------ INPUT FOR THIS TASK ------

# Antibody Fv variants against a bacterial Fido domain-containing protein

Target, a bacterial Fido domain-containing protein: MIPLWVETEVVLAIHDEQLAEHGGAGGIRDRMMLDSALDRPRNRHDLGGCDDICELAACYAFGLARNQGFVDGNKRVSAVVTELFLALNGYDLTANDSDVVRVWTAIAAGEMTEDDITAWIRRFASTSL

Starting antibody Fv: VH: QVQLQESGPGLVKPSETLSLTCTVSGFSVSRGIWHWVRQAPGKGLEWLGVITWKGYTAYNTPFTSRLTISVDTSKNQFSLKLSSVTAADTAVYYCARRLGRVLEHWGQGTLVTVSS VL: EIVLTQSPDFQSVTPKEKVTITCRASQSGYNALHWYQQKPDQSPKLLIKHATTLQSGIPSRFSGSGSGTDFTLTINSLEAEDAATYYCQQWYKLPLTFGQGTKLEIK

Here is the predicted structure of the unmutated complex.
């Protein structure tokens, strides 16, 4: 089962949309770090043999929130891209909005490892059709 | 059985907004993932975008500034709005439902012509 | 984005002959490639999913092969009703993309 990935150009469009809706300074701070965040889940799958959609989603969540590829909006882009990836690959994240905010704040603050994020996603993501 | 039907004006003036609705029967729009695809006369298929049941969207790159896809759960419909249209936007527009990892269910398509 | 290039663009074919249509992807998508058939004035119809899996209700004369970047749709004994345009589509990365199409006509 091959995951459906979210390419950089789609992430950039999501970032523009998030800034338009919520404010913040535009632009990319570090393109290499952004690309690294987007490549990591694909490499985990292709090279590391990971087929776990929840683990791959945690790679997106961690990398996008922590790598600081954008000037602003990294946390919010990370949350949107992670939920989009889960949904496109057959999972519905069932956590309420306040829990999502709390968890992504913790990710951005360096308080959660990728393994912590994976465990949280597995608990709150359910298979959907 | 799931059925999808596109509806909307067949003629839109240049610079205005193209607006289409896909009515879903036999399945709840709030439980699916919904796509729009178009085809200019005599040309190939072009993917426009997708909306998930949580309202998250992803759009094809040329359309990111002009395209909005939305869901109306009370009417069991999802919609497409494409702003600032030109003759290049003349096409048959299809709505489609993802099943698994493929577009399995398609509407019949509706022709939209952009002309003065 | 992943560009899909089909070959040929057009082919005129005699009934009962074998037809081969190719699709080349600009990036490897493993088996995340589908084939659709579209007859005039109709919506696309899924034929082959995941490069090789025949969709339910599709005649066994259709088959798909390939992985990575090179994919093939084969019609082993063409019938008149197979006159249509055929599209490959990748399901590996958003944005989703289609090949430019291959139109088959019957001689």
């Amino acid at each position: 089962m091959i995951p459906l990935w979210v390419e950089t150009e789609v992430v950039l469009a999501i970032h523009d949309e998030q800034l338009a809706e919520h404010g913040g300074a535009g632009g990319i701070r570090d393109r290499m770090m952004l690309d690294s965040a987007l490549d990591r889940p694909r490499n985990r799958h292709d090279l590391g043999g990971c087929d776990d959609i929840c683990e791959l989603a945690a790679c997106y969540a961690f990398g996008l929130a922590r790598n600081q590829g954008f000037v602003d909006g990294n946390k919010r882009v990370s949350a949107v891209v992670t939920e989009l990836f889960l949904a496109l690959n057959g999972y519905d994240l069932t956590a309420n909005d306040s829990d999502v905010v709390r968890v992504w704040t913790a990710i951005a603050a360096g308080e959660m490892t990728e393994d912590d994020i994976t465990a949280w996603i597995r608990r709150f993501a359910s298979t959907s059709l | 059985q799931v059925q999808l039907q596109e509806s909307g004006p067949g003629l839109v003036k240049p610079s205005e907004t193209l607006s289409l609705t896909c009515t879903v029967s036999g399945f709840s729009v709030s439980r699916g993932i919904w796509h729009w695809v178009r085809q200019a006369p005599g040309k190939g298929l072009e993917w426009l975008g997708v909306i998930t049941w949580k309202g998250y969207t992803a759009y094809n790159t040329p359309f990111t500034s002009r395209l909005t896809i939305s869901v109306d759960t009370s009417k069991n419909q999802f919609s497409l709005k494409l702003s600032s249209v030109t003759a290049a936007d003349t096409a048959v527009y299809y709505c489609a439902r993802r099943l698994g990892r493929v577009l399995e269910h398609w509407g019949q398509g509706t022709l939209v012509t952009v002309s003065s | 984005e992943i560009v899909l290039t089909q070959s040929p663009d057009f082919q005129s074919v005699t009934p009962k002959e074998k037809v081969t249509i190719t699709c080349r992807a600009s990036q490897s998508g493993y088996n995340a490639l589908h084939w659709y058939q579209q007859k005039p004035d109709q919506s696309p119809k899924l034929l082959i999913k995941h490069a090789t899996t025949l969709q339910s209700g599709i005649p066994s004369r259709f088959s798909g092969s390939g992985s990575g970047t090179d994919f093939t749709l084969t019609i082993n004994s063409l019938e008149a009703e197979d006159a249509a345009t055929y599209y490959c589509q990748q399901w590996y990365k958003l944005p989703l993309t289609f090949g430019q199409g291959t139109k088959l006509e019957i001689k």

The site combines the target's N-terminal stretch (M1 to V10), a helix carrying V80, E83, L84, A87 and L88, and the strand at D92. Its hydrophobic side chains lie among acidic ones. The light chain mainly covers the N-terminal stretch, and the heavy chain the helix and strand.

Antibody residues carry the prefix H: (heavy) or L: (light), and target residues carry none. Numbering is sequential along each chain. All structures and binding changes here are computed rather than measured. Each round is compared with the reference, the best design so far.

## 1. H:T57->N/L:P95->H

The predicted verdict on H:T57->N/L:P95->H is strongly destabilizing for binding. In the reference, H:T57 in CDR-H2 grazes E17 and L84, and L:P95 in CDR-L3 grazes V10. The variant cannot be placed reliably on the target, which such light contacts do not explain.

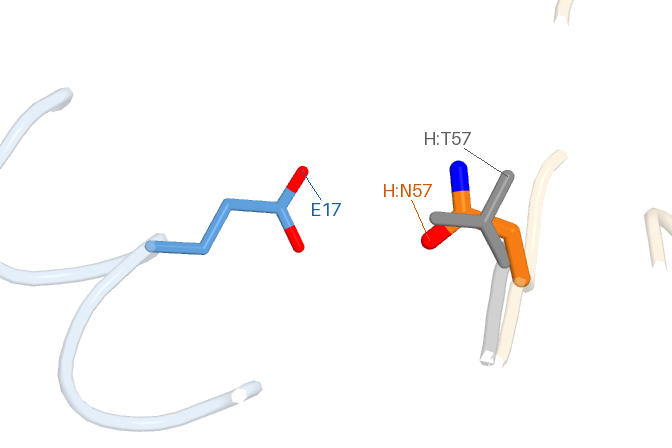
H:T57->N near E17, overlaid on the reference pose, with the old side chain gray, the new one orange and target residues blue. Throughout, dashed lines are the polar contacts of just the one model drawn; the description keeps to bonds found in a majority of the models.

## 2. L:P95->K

------

WHAT YOU WILL DO:
Please show the lines in the entries above that hold the string "heavy".

COMPLETED EXERCISE:
The site combines the target's N-terminal stretch (M1 to V10), a helix carrying V80, E83, L84, A87 and L88, and the strand at D92. Its hydrophobic side chains lie among acidic ones. The light chain mainly covers the N-terminal stretch, and the heavy chain the helix and strand.
Antibody residues carry the prefix H: (heavy) or L: (light), and target residues carry none. Numbering is sequential along each chain. All structures and binding changes here are computed rather than measured. Each round is compared with the reference, the best design so far.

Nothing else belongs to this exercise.